We are talking about ISPConfig systems here. It might have been common for systems that do not have ISPConfig installed. However, ISPConfig has never used such a setup, nor was it supported on a system that runs ISPConfig.
Okay - Hopefully the final update. With the snap, the main domain I'm having issues with has an SSL certificate that's taken. Once I fix THEIR script problem, then I'll see about reworking my primary certificate so that it goes back through ISPConfig again, rather than the hack I put in place when this problem first came about.
I'm sorry you feel that way. I can guarantee that this system has ALWAYS had an ISPConfig install, and everything that has been installed into it has gone through the filter of "how to do X on ISPConfig". It may not have been _built into_ ISPConfig - I don't think that you guys supported it yourselves for a very long time, which meant that I had to have it to support my mail server. My original certificates were paid for. I can probably go back to old backups and find the date range when it was activated.
I was using ISPConfig since old days too, but not as long as yours except perhaps since Ubuntu 8/10/12 and I upgraded from time to time as well. Yes there were some hiccups but there were handled just fine and were resolved. From my side so far I can only see that your problem is with certbot and not with ISPConfig but supplying the "ReadMe First" data won't hurt if you want us to help you better. If you simply wanna try further, you can ditch certbot altogether and use acme.sh in its place because this is very much possible as me and several others have done this to some of our ISPConfig servers and it works. This remains to be seen as we also do not know how many manual things you have done to your servers but I'd say it is also worth a try.
It wasn't actually certbot - which I kept repeating. Yes, certbot showed that the snapd version was more functional than the apt version, but that wasn't the problem. As I went down the list, it turns out that at some point during the various upgrades, the apache.conf directives went from requiring *.vhost to basically 'everything in the sites-enabled folder'. As mine had been carried over with the *.vhost directives from previous revisions, it ignored the .load and .conf files completely. Once those were actually loading into Apache - which explains why it seemed to be an apache problem - then the rest of the errors were reasonably easy to troubleshoot.

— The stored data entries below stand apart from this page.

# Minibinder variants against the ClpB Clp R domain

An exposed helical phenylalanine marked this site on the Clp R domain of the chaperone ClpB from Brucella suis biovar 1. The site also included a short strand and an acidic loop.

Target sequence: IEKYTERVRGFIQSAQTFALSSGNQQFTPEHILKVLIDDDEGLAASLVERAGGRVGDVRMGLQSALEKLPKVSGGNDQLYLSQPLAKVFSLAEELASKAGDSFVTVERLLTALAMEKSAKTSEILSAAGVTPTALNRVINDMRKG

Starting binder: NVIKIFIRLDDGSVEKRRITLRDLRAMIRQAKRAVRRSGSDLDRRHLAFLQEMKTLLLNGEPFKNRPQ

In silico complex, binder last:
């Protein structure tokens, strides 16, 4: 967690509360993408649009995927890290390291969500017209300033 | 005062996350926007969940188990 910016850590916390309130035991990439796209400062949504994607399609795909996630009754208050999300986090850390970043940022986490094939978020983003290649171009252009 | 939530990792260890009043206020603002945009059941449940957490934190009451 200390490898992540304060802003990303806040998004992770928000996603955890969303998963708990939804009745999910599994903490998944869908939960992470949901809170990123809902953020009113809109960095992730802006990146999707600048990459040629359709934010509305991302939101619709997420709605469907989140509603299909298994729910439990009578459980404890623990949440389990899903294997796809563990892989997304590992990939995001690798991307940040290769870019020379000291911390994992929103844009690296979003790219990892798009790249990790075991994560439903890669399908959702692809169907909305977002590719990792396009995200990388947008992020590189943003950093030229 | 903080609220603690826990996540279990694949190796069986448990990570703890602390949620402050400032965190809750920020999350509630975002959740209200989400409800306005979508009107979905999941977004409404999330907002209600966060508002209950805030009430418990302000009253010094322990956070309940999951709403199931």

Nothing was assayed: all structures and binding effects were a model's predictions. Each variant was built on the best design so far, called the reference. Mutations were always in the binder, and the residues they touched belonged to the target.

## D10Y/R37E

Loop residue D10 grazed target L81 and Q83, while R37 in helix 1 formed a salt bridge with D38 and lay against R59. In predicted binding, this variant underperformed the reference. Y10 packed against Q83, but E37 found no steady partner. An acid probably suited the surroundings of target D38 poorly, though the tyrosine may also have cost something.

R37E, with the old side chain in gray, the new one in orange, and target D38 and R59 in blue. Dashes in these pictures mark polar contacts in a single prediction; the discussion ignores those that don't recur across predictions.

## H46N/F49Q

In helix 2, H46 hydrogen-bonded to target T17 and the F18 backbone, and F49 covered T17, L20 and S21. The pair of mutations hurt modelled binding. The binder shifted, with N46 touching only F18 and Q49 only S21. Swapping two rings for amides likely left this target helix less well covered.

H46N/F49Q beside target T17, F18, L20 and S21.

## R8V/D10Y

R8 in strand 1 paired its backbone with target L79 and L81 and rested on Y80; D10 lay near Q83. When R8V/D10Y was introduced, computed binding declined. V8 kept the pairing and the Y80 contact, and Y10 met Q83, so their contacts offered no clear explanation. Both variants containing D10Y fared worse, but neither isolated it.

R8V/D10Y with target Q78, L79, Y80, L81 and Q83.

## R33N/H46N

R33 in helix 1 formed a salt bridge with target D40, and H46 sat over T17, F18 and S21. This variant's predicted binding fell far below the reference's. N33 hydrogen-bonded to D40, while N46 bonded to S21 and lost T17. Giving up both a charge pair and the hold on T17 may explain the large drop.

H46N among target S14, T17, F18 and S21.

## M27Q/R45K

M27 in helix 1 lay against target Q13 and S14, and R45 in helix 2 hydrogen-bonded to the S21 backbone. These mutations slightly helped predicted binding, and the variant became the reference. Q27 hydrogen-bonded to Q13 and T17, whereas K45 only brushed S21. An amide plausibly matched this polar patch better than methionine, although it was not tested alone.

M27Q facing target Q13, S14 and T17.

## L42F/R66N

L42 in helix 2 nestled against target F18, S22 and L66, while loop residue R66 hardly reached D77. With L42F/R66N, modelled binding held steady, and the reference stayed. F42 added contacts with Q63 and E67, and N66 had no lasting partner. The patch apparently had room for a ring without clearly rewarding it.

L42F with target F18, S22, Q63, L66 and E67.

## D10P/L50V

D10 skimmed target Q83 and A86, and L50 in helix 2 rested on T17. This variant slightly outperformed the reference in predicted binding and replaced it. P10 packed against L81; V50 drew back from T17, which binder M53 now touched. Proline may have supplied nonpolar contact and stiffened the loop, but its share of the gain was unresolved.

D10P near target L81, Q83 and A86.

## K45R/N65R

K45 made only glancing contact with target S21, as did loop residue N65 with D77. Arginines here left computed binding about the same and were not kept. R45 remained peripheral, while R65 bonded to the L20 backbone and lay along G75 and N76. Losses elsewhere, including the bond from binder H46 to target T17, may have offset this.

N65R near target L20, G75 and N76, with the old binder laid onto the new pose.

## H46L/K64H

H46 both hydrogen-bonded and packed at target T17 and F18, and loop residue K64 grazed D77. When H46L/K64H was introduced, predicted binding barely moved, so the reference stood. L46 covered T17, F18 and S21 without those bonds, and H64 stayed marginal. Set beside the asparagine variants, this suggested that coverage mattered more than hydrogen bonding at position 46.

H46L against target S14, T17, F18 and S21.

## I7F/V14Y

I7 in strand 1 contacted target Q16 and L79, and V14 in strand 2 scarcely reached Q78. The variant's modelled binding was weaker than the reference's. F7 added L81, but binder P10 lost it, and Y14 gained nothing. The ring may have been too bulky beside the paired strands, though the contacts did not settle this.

Now, I'm troubleshooting other issues, but those are more things like "Customers not upgrading their wordpress, and I'm not being paid to check them." I may end up trying to load php 7 in as an additional PHP, just for those few sites until I can rattle their cages to say "Hey! You haven't touched your site in 7 years!"
Sorry, but I migrated to nginx since Ubuntu 1604, so can't help much with that, except to note that in nginx I'd make sure to include the path/.conf in the .vhost if I wish to load them together, so is there anywhere in apache2 they would require something alike?
If you look at post 24 - https://forum.howtoforge.com/threads/revisiting-an-old-certificate-problem.93536/page-2#post-462850 you'll see where it is. It turns out there are two IncludeOptions statements, one said to include from conf-enabled/*.conf, the other sites-enabled/*.vhost. In the new, clean installs of ISPConfig, apache says 'IncludeOptions sites-enabled/' - and that's it. No *.vhost. So, in this case, my server was doing exactly what it was told to do. In the 'sites' folder, read the .vhost files for sites. The .conf files, such as the 999-acme.conf, were completely ignored. Once I removed the '*.vhost', and told it to load everything, suddenly I received some different errors that were reasonably easy to fix, and THEN I saw certbot trying to kick apache out of the way That's when I did your recommended with the snapd - which addressed that issue.